(Recorded data begins)

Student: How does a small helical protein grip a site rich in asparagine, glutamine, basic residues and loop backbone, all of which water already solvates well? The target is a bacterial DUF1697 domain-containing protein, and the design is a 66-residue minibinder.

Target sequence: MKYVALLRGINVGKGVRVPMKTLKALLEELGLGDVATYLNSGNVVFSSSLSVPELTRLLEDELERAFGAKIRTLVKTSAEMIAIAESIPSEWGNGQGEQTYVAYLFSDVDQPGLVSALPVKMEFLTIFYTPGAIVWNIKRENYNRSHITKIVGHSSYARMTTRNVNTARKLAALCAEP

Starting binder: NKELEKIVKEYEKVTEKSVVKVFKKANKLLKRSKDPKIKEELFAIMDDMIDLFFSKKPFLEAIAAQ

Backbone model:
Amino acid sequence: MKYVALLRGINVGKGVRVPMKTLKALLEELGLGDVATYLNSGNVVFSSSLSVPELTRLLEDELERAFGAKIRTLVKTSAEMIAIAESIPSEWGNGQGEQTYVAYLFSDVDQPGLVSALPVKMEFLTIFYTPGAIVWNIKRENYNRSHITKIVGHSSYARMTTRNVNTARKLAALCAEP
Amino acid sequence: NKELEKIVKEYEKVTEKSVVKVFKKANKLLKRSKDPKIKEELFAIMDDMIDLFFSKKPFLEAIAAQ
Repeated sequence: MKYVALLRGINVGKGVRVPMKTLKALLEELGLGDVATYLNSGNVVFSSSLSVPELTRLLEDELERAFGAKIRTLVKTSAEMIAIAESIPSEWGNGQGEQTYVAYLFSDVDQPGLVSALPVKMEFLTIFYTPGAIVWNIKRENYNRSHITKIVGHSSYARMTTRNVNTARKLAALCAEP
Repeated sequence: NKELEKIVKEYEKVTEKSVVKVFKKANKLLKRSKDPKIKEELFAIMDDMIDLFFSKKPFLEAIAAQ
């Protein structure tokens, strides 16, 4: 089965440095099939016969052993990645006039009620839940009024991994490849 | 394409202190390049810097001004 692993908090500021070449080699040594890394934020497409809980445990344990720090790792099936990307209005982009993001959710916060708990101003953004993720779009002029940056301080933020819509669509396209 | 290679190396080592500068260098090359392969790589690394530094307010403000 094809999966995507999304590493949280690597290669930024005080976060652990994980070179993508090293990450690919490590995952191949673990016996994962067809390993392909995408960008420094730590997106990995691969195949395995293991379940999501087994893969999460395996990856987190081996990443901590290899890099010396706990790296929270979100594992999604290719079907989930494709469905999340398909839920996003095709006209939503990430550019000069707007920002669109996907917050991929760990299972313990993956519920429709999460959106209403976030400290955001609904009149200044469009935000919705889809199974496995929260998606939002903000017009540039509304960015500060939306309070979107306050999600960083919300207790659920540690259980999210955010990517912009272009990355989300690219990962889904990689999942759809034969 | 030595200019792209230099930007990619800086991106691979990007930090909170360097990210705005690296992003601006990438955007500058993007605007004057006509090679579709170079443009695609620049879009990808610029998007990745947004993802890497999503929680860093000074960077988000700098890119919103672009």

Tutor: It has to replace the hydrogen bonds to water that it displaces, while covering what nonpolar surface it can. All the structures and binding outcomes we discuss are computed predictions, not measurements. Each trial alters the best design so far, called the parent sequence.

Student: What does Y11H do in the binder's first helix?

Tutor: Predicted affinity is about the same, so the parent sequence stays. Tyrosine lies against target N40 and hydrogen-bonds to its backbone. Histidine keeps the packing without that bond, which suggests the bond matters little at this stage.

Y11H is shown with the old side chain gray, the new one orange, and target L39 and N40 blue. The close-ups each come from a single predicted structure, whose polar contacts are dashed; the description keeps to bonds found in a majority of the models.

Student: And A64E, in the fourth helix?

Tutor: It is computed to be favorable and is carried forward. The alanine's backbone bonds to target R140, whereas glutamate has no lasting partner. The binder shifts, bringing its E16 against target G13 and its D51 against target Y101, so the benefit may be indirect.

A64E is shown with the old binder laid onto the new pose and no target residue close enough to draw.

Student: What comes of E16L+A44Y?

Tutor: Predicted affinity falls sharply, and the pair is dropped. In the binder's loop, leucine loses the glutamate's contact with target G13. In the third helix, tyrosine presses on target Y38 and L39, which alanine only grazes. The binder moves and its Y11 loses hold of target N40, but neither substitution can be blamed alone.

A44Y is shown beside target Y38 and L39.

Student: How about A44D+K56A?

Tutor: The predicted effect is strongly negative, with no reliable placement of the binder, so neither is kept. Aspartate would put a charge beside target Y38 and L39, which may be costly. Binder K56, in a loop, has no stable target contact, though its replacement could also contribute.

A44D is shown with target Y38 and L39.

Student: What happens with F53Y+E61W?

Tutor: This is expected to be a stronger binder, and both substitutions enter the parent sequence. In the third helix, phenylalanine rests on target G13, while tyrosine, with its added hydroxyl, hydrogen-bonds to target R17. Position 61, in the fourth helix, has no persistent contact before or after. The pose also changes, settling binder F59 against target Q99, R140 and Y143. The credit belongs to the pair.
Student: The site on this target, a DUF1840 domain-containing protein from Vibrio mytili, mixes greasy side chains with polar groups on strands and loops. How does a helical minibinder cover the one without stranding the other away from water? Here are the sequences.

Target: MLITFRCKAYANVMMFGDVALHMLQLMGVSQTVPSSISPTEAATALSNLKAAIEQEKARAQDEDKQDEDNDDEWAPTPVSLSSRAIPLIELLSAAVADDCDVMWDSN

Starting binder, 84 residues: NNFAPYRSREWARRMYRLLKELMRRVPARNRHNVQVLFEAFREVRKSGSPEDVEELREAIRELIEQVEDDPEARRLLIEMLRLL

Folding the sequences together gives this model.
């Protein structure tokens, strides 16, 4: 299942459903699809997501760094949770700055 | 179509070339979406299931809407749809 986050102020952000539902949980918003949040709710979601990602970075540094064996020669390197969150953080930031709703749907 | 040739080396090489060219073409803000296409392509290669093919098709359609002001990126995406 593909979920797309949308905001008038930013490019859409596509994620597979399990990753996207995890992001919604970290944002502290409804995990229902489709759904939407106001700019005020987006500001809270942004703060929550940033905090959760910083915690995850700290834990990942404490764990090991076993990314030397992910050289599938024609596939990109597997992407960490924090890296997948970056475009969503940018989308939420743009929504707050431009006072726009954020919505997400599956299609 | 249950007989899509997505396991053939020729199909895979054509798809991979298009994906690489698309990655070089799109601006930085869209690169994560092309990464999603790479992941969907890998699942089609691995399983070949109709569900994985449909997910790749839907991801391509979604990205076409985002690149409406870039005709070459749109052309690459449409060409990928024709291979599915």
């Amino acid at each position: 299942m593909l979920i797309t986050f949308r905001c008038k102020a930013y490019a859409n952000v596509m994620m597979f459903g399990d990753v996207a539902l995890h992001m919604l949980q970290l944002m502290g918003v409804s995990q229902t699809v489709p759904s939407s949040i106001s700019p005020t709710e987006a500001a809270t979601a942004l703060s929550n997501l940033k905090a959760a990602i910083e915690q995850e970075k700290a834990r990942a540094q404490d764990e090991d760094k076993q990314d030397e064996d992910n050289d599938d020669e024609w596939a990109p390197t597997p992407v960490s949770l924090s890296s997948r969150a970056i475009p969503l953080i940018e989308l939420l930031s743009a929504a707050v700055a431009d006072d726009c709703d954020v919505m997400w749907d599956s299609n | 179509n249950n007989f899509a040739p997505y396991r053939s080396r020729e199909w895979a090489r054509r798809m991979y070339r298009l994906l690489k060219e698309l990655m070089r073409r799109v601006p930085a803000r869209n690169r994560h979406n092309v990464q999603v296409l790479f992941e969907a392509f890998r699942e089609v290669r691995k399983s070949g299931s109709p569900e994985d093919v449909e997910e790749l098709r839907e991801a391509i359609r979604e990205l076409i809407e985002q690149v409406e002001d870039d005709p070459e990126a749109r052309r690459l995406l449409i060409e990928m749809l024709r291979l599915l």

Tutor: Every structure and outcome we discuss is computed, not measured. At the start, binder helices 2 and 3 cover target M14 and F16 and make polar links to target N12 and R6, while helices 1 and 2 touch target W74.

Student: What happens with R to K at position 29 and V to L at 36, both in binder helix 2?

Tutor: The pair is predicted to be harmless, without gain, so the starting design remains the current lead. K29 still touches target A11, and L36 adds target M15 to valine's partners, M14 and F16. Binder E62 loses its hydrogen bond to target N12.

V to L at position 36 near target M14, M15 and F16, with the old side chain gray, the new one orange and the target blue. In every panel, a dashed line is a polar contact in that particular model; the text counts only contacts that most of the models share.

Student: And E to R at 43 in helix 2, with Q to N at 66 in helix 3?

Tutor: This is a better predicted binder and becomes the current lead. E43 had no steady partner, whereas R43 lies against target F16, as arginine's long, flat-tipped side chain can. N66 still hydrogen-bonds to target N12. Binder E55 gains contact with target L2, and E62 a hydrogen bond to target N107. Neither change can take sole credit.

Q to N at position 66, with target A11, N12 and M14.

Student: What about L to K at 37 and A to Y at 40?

(Recorded data ends)

■ What you have to do ■
Using the entries above, find all lines with "still". Copy them.

■ Reply ■
Tutor: The pair is predicted to be harmless, without gain, so the starting design remains the current lead. K29 still touches target A11, and L36 adds target M15 to valine's partners, M14 and F16. Binder E62 loses its hydrogen bond to target N12.
Tutor: This is a better predicted binder and becomes the current lead. E43 had no steady partner, whereas R43 lies against target F16, as arginine's long, flat-tipped side chain can. N66 still hydrogen-bonds to target N12. Binder E55 gains contact with target L2, and E62 a hydrogen bond to target N107. Neither change can take sole credit.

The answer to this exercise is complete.